What You Should Know About Handling Workers’ Compensation Claims

Steven I. Subotnick DPM, DC

Becoming a qualified medical evaluator in workers’ compensation cases may be a significant referral generator for your practice. Accordingly, this author offers a closer look at his experience with these cases, reviews pertinent points in the evaluation of these patients and key steps you can take if you wish to start seeing these patients in your practice.

   Over the years, I have found that assessing and treating patients in workers’ compensation cases allow you to see some pathology you may not normally encounter in the normal day-to-day caseload of a podiatry practice. I have also found that being involved in these cases provides a good source of patient referrals and enables you to forge relationships with other physicians who are involved in the treatment of injured workers.

   I started assessing injured workers for workers’ compensation cases approximately 20 years ago. At first, I treated a few injured workers. Then I was asked to become an independent medical examiner (IME) and was sent patients to evaluate for disability. I eventually became a qualified medical evaluator (QME).

   The state of California decided it wanted to have a pool of QMEs to evaluate for disability as well as other issues in the treatment of injured workers. It therefore created a QME system approximately 15 years ago. In order to become a QME, you had to take a test and be qualified by California’s Department of Workers’ Compensation.

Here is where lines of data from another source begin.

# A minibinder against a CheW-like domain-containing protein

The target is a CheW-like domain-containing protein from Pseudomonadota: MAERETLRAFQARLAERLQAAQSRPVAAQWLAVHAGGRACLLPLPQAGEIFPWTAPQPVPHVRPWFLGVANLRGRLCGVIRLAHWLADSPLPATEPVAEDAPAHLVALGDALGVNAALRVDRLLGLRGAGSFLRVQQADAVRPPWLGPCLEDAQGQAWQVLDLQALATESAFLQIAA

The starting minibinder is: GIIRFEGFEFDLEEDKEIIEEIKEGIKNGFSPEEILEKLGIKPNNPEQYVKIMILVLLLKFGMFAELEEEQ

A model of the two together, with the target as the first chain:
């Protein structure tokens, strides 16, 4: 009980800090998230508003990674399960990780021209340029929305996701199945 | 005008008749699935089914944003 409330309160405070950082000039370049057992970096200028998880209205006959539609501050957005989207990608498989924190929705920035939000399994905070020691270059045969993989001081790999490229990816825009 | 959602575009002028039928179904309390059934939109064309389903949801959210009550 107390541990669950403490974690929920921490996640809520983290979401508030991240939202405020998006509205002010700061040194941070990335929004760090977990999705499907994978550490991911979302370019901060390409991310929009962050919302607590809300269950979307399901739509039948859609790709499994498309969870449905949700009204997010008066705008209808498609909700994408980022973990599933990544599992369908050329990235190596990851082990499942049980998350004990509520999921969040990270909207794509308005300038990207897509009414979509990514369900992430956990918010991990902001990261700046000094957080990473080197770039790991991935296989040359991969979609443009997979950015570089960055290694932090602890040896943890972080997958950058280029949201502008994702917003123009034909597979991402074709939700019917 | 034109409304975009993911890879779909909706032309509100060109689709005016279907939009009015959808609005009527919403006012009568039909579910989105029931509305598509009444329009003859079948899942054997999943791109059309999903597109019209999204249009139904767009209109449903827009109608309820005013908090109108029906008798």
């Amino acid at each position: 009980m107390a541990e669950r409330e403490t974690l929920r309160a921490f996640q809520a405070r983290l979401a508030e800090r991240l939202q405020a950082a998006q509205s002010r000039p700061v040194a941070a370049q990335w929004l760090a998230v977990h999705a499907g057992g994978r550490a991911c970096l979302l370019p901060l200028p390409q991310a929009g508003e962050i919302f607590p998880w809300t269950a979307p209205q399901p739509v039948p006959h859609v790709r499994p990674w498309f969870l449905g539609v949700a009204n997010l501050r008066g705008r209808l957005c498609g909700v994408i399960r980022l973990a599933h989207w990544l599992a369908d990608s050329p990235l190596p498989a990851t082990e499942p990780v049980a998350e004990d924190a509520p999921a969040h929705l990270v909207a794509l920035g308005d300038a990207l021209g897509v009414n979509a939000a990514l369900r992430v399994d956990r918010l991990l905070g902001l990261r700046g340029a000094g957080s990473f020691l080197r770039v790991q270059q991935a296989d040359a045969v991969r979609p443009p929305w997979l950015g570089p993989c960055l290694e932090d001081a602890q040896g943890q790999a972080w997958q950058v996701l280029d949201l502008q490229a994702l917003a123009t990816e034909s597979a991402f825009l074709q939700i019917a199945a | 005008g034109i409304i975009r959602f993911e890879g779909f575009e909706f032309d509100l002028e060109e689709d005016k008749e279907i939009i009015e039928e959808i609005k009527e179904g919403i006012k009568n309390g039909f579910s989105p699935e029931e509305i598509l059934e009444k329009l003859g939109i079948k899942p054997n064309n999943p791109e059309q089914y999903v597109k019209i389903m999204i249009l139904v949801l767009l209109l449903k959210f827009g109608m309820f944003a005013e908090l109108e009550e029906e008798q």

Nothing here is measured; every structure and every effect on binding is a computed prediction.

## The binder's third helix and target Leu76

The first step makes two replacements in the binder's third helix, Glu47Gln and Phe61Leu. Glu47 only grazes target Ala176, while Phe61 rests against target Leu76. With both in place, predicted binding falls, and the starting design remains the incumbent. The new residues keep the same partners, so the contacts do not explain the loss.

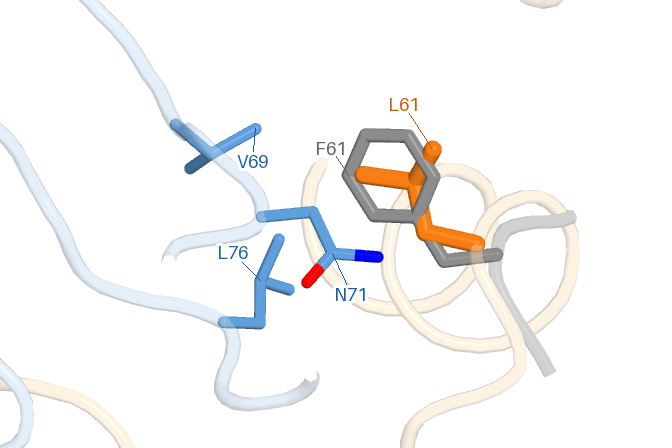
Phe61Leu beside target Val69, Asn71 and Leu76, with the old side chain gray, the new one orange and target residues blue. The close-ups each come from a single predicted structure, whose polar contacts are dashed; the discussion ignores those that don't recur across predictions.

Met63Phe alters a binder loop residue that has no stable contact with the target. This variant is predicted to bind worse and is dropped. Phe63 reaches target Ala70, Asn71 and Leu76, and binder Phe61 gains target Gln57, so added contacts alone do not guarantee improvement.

   Some QMEs become agreed medical evaluators, who represent the insurance company, employer and the injured worker. They are expected to follow the worker’s compensation laws of the state of California. Agreed medical evaluators have more responsibility and they also get paid 25 percent more for their medical-legal evaluations.

   When I began treating workers’ compensation patients, referrals came from occupational medicine centers as well as attorneys representing injured workers and attorneys representing insurance companies and the employer (see the sidebar “A Glossary Of Relevant Terms For Workers’ Compensation Cases”).

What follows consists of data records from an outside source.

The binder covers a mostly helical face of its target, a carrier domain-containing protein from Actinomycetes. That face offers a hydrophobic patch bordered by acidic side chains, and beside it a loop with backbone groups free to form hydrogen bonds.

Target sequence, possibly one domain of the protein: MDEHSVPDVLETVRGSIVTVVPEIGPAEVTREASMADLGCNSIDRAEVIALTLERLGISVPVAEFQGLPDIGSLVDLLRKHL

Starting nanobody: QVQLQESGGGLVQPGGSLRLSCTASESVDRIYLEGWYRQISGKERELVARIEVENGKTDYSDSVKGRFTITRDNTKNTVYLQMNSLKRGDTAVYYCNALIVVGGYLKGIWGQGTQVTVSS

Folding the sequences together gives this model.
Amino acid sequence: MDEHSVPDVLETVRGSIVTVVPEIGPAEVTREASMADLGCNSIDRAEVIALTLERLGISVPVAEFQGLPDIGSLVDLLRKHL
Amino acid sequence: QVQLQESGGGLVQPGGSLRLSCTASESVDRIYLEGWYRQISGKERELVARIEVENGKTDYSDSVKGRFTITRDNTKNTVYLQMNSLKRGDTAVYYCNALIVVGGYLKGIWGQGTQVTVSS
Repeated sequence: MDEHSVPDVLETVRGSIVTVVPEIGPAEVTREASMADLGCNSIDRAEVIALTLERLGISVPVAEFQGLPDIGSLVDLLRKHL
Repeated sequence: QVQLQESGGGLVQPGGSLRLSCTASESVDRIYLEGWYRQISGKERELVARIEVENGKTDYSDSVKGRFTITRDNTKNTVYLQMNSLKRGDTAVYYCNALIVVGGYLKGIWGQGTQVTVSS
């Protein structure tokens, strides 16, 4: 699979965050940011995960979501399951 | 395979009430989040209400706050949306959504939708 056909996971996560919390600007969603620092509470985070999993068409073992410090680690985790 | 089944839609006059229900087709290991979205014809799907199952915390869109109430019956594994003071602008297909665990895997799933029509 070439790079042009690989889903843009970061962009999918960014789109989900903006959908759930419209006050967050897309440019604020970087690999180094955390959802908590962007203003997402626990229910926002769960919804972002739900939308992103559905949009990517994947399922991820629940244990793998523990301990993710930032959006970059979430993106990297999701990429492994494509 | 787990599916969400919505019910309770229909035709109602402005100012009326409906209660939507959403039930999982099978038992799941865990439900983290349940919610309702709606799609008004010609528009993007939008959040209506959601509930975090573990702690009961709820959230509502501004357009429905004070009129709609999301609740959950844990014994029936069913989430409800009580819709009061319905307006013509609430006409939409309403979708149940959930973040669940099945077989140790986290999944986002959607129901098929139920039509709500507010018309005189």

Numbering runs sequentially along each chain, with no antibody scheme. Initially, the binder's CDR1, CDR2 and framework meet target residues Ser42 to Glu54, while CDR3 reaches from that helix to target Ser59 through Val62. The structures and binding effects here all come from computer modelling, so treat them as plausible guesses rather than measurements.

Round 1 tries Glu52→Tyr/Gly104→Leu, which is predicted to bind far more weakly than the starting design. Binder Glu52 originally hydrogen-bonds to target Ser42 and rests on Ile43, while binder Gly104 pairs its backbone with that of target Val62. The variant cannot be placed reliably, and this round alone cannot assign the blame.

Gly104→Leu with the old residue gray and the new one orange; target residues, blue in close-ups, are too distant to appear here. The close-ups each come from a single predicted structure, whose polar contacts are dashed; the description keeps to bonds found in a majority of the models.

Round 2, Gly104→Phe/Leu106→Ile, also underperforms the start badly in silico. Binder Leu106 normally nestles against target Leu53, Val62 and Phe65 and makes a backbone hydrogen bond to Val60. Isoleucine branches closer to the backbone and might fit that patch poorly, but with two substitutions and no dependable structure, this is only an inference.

Understanding The AMA Guide To Workers’ Compensation

   California’s disability evaluation guidelines previously evaluated injured workers. Currently, the state uses the American Medical Association (AMA)’s Guide to the Evaluation of Permanent Impairment, Sixth Edition.

   There is a section in the AMA Guides on the lower extremity. Chapters 1 and 2, which are considered to be the most important chapters, instruct the evaluating physician on how to go about his or her duties. Essentially, the key with this system is determining the level of impairment as opposed to disability.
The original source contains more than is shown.